Here are some things we need to keep in mind as mothers.
As a mother we have a natural desire to protect our children. We would be willing to kill if someone tried to kidnap our kids wouldn’t we? But do we protect our children from ourselves?
We harm our kids by yelling, belittling, talking about them to others and disciplining in anger. It is not only damaging to our relationship with them but also to their little souls.
Love is shown in how we speak to our kids. Oh, I know this is a hard one, but do we know the value and understand the power of words? Our tone of voice and the words we choose to let come out of our mouths can be swords used to destroy or honey used to calm and heal (Pr. 16:24) . The way we speak to our children is a big indicators of who we love more in that moment. Them or ourselves.
Right away our mind goes to money, stuff and experiences. We want them to have a nicely decorated room, cute clothes, fun toys and lots of life experiences like trips to the zoo, music lessons, dance recitals, gymnastics, sports of various kinds, pets that they don’t want to take care of and a plethora of healthy foods. But these are not the most important provisions our children need.
More valuable and more beneficial than all of these things is the word of God. In it we find words that bring wisdom for this world and life for the world to come. You must be in the word regularly so that you can then teach those words to your children and help them see that their ultimate need is for a Savior, a Saviour who will provide them with everything they need for life and godliness.

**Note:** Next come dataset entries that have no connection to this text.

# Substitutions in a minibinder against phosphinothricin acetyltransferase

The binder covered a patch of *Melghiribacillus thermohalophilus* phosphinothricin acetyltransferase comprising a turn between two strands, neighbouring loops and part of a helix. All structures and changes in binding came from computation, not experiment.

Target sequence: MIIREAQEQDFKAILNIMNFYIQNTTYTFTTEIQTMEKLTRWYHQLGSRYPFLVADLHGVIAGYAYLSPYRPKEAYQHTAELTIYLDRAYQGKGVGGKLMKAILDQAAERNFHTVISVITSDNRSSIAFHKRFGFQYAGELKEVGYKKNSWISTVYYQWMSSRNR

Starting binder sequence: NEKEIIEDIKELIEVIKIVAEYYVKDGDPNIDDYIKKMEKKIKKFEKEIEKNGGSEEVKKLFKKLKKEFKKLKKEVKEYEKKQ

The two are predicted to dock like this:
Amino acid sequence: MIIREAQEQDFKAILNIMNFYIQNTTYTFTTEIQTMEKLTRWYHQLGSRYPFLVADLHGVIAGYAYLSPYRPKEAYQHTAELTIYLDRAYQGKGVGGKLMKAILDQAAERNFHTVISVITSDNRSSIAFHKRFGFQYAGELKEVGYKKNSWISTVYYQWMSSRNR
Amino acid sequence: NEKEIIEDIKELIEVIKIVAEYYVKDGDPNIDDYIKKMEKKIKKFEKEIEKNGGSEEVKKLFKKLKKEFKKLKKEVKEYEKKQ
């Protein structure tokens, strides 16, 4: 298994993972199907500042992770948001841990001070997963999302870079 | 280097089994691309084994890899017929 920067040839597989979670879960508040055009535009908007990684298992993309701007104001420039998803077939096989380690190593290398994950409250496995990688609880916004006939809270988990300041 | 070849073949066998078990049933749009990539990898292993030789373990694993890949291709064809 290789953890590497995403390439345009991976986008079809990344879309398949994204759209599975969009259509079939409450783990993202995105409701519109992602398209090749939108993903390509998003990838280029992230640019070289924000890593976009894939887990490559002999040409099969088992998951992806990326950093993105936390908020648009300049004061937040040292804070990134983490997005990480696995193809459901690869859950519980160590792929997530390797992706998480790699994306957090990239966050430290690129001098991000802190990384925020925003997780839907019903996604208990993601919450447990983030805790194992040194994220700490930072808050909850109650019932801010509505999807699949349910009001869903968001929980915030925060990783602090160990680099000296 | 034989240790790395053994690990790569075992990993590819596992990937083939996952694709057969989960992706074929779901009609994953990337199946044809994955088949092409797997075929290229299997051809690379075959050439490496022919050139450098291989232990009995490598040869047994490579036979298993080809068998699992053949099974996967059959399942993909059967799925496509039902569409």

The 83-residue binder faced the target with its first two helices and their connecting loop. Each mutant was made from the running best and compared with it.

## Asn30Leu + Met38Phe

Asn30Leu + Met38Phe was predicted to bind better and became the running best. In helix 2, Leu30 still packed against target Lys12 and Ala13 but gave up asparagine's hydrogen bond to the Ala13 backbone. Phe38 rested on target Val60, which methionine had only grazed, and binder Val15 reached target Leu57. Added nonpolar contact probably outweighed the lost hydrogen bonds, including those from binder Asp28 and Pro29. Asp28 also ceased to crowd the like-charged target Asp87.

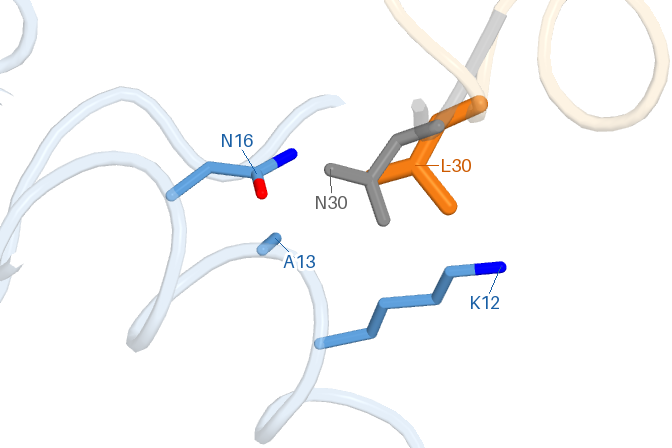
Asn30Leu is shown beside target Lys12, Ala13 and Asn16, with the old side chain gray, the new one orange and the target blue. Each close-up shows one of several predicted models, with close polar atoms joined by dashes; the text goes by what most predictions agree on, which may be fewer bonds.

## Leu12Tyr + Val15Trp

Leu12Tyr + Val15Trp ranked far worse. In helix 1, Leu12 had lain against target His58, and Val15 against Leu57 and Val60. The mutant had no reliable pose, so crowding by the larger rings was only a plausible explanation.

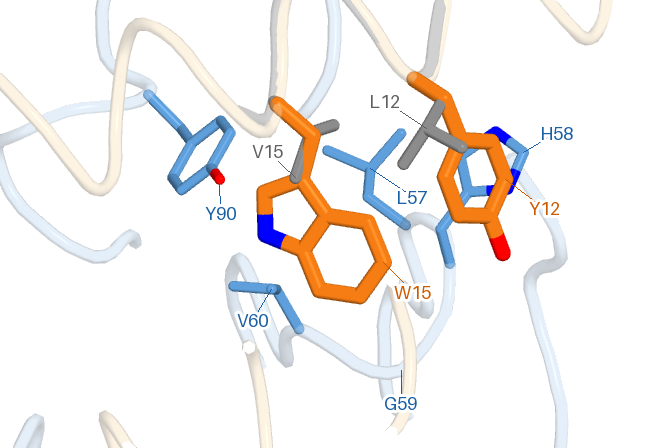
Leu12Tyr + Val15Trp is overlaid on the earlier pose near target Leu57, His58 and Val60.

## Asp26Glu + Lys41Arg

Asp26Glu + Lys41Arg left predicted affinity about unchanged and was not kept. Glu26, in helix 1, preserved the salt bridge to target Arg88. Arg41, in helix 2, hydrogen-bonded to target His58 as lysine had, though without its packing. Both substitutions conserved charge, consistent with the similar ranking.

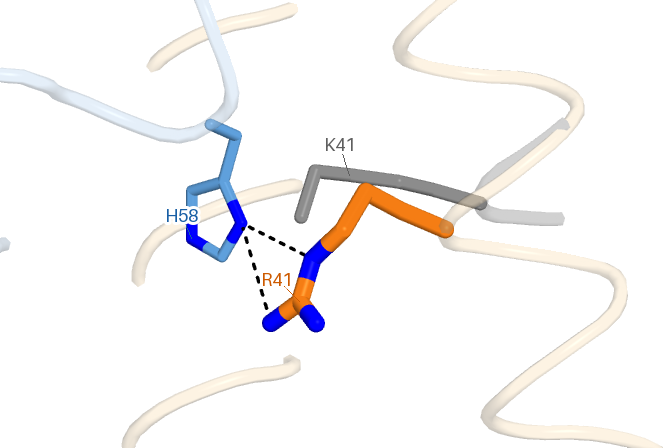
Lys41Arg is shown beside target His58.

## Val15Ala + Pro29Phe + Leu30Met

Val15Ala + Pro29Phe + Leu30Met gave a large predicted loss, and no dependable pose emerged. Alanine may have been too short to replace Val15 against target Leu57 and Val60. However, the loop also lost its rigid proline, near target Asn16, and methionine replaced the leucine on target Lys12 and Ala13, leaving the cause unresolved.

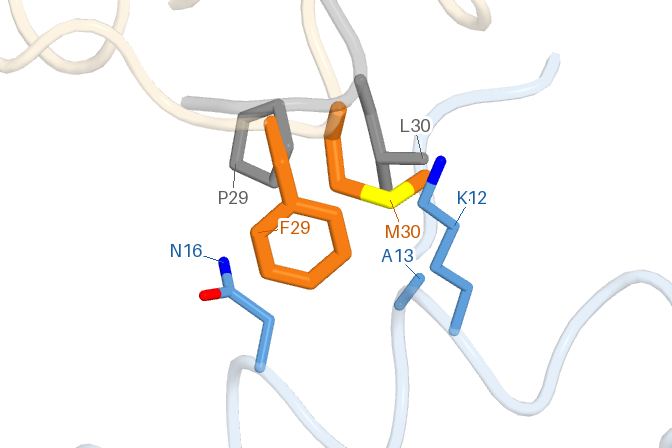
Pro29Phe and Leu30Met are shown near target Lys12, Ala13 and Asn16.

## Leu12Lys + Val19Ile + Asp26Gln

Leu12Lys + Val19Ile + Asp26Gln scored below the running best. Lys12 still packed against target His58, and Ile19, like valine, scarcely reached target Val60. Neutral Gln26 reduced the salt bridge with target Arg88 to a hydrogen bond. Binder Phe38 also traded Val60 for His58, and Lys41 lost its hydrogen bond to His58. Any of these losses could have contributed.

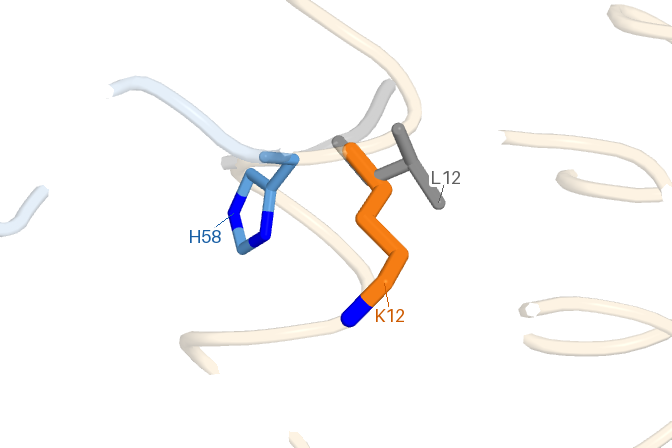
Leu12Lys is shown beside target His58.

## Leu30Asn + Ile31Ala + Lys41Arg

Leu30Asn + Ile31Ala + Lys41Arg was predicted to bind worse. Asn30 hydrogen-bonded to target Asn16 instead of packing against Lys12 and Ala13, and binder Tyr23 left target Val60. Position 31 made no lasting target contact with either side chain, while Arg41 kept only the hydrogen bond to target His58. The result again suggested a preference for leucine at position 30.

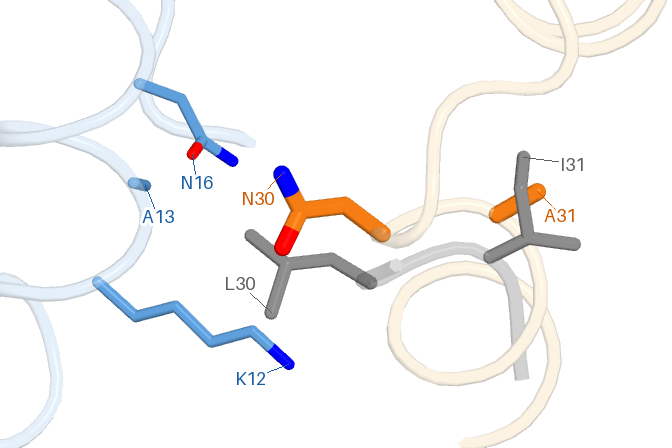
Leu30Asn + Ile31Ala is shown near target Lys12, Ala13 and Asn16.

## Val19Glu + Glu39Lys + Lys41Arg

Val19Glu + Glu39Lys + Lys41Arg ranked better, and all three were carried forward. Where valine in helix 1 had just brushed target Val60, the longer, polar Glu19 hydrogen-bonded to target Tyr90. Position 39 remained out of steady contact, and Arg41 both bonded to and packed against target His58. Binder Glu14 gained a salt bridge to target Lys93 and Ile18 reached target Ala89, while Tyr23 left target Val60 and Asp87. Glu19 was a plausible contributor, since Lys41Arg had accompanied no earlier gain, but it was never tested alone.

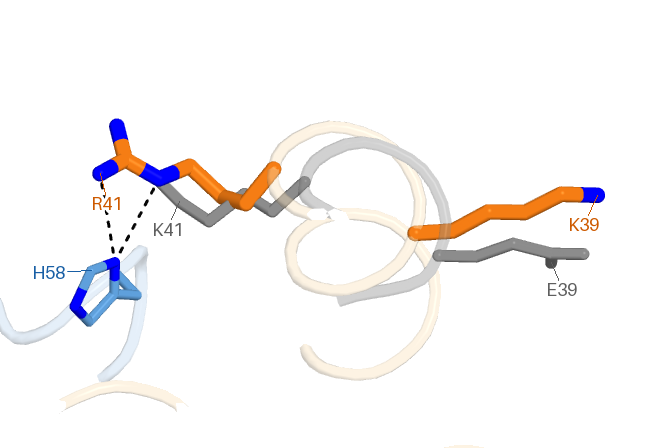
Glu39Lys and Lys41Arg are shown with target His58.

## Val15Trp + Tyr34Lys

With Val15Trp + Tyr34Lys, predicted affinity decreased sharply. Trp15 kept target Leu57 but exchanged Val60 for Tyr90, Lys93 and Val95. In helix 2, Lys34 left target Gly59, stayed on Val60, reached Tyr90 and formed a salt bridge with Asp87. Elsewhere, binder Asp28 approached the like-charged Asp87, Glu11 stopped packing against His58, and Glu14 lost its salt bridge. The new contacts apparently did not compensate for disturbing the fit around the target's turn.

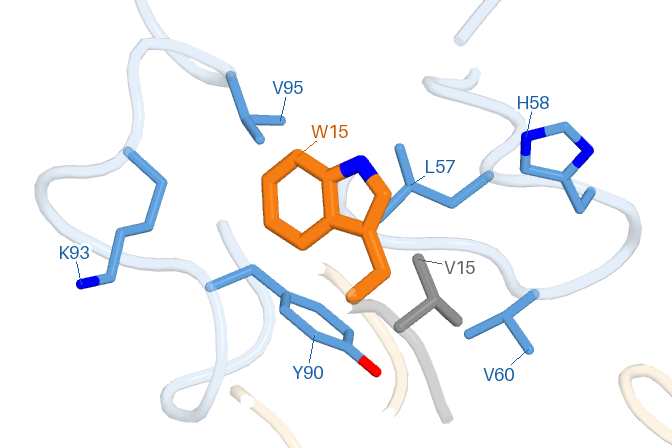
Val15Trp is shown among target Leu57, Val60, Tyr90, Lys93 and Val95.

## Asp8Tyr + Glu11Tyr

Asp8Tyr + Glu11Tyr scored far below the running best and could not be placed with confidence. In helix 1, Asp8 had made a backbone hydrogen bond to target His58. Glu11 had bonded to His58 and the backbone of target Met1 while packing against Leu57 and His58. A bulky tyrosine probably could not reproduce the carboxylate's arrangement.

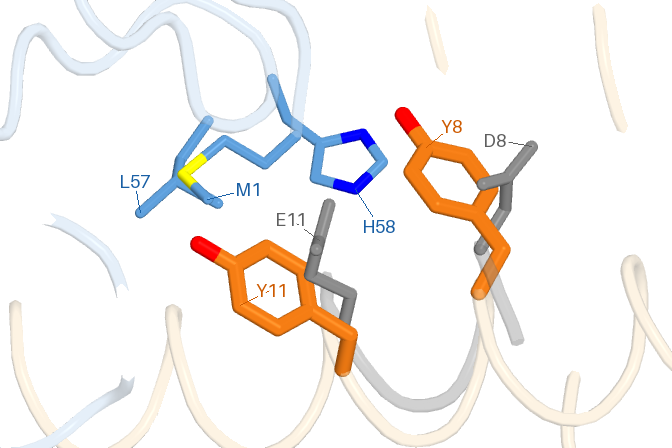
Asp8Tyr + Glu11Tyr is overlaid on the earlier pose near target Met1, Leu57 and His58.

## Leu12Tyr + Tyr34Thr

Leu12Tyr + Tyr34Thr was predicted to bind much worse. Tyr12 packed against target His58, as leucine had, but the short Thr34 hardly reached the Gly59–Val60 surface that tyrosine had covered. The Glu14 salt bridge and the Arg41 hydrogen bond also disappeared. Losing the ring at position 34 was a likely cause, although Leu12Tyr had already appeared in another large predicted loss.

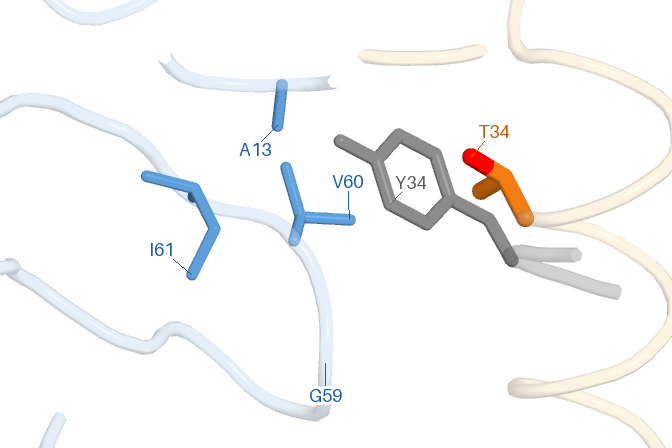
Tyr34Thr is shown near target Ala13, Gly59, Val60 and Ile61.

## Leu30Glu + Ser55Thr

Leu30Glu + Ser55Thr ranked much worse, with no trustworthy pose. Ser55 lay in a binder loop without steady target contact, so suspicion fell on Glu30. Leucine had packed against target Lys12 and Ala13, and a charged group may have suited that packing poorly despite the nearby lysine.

I don’t mean that she clings to her children. As a mom we need to cling to our Redeemer. It is actually one of the biggest ways we can love our children. We mess up, all the time, our children see it and hopefully we do as well. This is why we need to cling to Jesus. He is our salvation, not just from hell, but also from ourselves and the messes we are capable of making.
We need to cling to Jesus in prayer. We should not go a day without asking God for wisdom and self-control as we parent our kids. We need to repent of our sins and our children need to see this.
We need to cling to Jesus for our growth in holiness. We do this by treasuring his word. God uses his word to change and grow us but this only happens as we read and study.
We need to cling to Jesus for our hope. He is our everything. He saves us from the wrath of God but he also saves us from our imperfect works and our sin. He was perfect for us, he died for our sins and he experienced the wrath of God for us. He helps us and he changes us, he comforts us and he teaches us.
We spend a lot of time trying to figure out what is best for our children. We spend hours researching and talking about healthy food options, whether or not to immunize and what kind of schooling to give our kids. We stress over nap times, nursing, manners and sugar and often seek our identity as a good mom in these things. While these are all important we treat them as if they are of ultimate importance when they aren’t.
Jesus is of ultimate importance. In him is where we must find our identity and to him we must point our children every day.